Microsoft argued that it was unconstitutional for the government to indefinitely ban Microsoft from informing its users that the government was requesting their emails and other documents, and that the Fourth Amendment made it so people or businesses had the right to know if the government searches or seizes their property. It also argued that First Amendment was violated by not allowing Microsoft to speak to its customers. CNN explained that the case "also notes the odd, modern distinction that the government makes between searching your computer -- and searching your information on a company's computer." According to the lawsuit, law enforcement took advantage of an exception to the Fourth Amendment called "third-party doctrine," where a person can't reasonably expect privacy when information is disclosed to a third party. However, up till that point, the courts had ruled that a person's Fourth Amendment rights still applied to their email, regardless of where the email was stored.

=== Lawsuit dropped ===

The government bid for dismissal of the suit. In February 2017, a federal judge in Seattle ruled in Microsoft's favor, and the case went forward with a trial date set for June 2018. The judge did not rule on the merits of the case. In September 2017, Microsoft announced new cloud encryption technology which "could offer an end-run around government secretive snooping by enabling customers to control access to content stored in Microsoft data centers."

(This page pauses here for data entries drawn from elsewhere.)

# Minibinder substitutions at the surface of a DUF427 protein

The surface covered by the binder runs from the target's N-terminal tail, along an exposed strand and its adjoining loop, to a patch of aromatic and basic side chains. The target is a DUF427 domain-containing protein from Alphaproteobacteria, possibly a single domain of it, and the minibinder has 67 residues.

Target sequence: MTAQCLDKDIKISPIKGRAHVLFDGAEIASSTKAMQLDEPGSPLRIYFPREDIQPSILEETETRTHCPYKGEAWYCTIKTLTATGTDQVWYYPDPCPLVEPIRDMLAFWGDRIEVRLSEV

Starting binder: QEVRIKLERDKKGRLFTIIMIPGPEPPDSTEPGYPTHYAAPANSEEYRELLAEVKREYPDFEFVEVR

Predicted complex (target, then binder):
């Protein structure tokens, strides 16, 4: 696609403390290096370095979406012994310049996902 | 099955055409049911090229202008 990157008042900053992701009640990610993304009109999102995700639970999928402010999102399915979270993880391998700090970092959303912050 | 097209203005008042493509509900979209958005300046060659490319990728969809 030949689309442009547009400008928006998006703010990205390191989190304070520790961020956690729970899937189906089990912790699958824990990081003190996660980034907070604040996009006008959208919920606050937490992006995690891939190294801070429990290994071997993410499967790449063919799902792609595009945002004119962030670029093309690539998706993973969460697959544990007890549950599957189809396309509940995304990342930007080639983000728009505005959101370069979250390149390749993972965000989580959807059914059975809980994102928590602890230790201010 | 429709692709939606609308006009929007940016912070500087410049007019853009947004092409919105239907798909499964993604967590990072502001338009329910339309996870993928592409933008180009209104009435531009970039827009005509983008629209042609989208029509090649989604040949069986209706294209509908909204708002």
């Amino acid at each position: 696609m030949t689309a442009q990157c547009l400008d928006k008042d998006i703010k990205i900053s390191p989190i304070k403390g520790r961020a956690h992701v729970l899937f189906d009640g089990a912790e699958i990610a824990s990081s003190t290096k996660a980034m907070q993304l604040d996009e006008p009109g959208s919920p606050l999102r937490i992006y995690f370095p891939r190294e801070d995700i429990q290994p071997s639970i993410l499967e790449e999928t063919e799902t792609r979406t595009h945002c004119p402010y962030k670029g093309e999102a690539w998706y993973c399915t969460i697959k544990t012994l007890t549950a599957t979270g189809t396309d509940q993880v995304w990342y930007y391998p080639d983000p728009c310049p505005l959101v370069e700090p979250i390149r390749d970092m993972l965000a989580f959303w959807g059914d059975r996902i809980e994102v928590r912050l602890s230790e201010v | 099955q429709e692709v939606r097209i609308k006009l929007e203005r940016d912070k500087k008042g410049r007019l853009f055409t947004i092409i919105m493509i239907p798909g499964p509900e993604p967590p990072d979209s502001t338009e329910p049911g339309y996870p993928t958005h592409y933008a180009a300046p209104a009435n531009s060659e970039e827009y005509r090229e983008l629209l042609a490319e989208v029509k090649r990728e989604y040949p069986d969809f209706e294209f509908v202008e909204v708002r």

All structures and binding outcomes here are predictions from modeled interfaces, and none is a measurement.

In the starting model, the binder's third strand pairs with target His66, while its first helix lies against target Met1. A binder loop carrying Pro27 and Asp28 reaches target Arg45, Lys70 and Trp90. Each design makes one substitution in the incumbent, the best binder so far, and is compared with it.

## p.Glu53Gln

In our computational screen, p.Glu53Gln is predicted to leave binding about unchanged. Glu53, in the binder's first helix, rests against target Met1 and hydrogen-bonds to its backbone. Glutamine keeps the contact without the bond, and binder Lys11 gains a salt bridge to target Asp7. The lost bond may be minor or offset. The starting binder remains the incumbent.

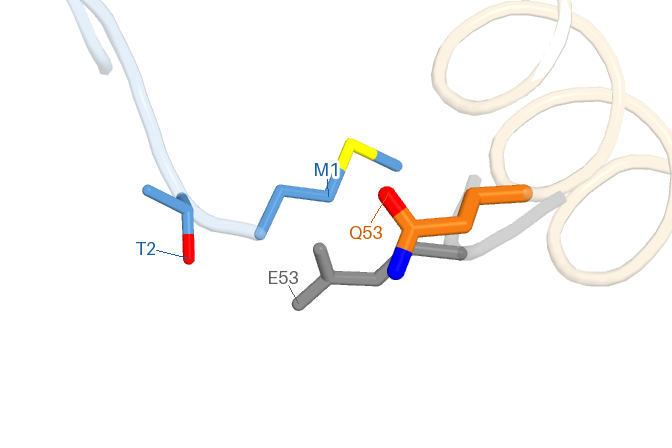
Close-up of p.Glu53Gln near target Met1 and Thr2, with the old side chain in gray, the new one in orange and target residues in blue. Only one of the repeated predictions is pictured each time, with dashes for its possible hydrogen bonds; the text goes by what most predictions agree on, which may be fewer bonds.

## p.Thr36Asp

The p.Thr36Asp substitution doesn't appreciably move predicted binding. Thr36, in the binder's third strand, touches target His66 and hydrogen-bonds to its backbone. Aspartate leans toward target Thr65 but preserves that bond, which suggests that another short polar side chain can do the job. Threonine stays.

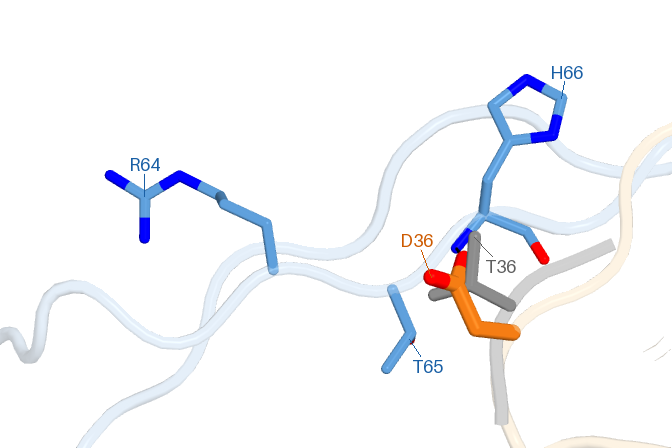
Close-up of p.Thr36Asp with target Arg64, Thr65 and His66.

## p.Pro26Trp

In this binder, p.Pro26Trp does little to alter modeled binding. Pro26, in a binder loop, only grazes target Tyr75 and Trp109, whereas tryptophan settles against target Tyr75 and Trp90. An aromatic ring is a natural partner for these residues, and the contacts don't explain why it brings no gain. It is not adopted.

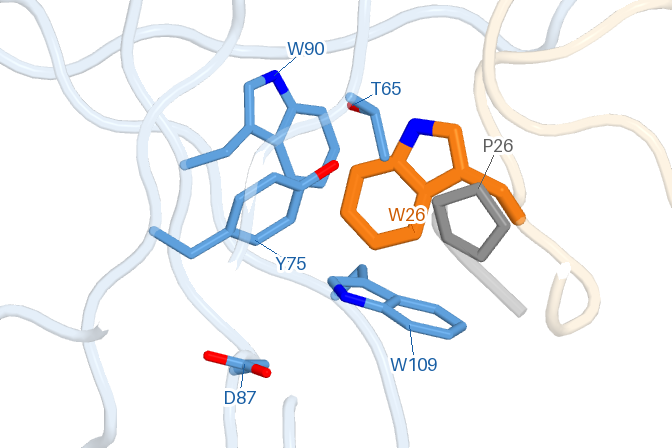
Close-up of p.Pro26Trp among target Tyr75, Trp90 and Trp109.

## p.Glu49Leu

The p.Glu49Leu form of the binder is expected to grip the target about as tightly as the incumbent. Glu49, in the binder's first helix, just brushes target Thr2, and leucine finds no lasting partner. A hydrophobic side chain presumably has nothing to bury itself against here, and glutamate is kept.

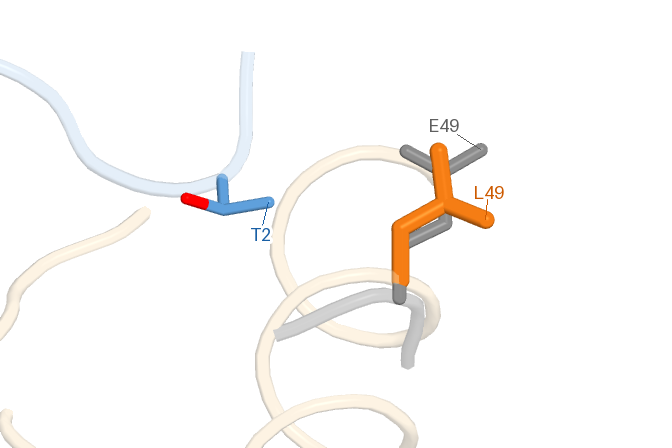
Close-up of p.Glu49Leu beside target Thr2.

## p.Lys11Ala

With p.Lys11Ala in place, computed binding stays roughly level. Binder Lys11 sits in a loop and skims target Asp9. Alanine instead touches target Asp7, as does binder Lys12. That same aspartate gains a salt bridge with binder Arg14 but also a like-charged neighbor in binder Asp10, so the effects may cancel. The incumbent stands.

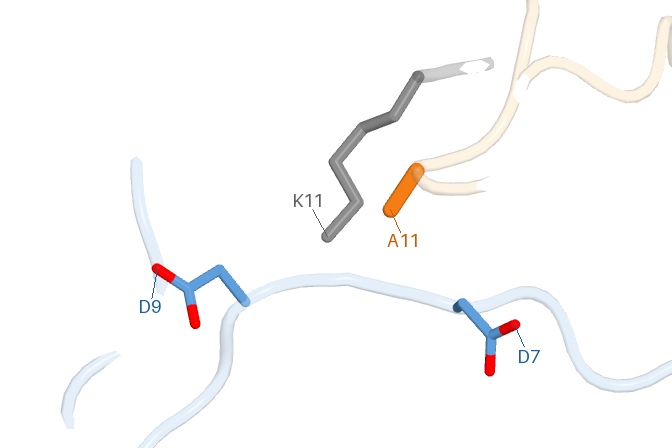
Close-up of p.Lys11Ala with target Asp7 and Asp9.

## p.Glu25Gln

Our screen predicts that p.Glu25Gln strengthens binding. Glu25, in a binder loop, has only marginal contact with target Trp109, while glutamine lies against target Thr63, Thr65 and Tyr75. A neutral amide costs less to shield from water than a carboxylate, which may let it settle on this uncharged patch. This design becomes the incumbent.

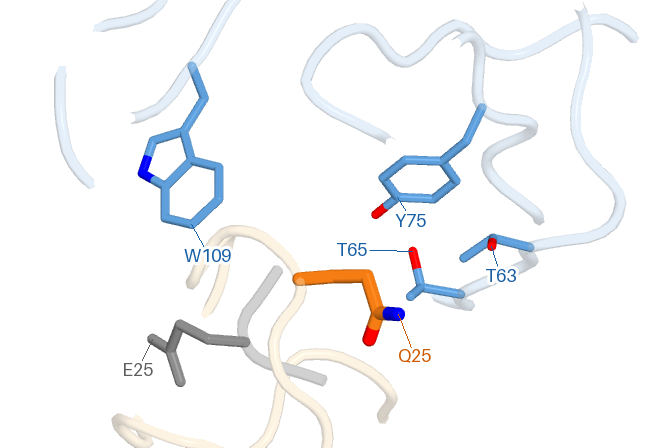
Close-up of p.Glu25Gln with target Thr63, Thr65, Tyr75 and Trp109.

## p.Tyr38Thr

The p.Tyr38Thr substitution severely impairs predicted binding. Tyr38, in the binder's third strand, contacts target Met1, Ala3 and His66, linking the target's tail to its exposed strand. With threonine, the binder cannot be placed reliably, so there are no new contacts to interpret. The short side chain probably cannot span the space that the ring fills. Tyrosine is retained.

On October 19, 2017, Deputy Attorney General Rod Rosenstein released a three-page memo directing prosecutors to keep gag orders to a year or shorter, barring "exceptional circumstances." He also wrote that gagging clauses should only be used in search orders if there was a "real need for secrecy," for example when there is a danger a person will flee, tamper with evidence, or tip off other suspects. The DoJ had "changed data request rules on alerting internet users about agencies accessing their information." The new policy mandated defined periods of time for secrecy orders from the government. However, the policy wasn't extended to apply to orders issued under the Foreign Intelligence Surveillance Act or to national security letters.

On October 23, 2017, Microsoft said it would drop the lawsuit as a result of a policy change by the Department of Justice (DoJ) that represented "most of what Microsoft was asking for." Microsoft said the changes would ensure secrecy order requests were "carefully and specifically tailored to the facts in the case." No laws were changed with the shift in DOJ policy, and Microsoft did not rule out future litigation. Microsoft did say it still wanted to see changes to the 1986 Electronic Communications Privacy Act (ECPA), similar to those proposed in the ECPA Modernization Act. The ECPA Modernization Act, introduced in July 2017, would require law enforcement to get "a warrant in order to access emails, location data and other sensitive information - and would force the government to notify individuals when their location and content information was requested."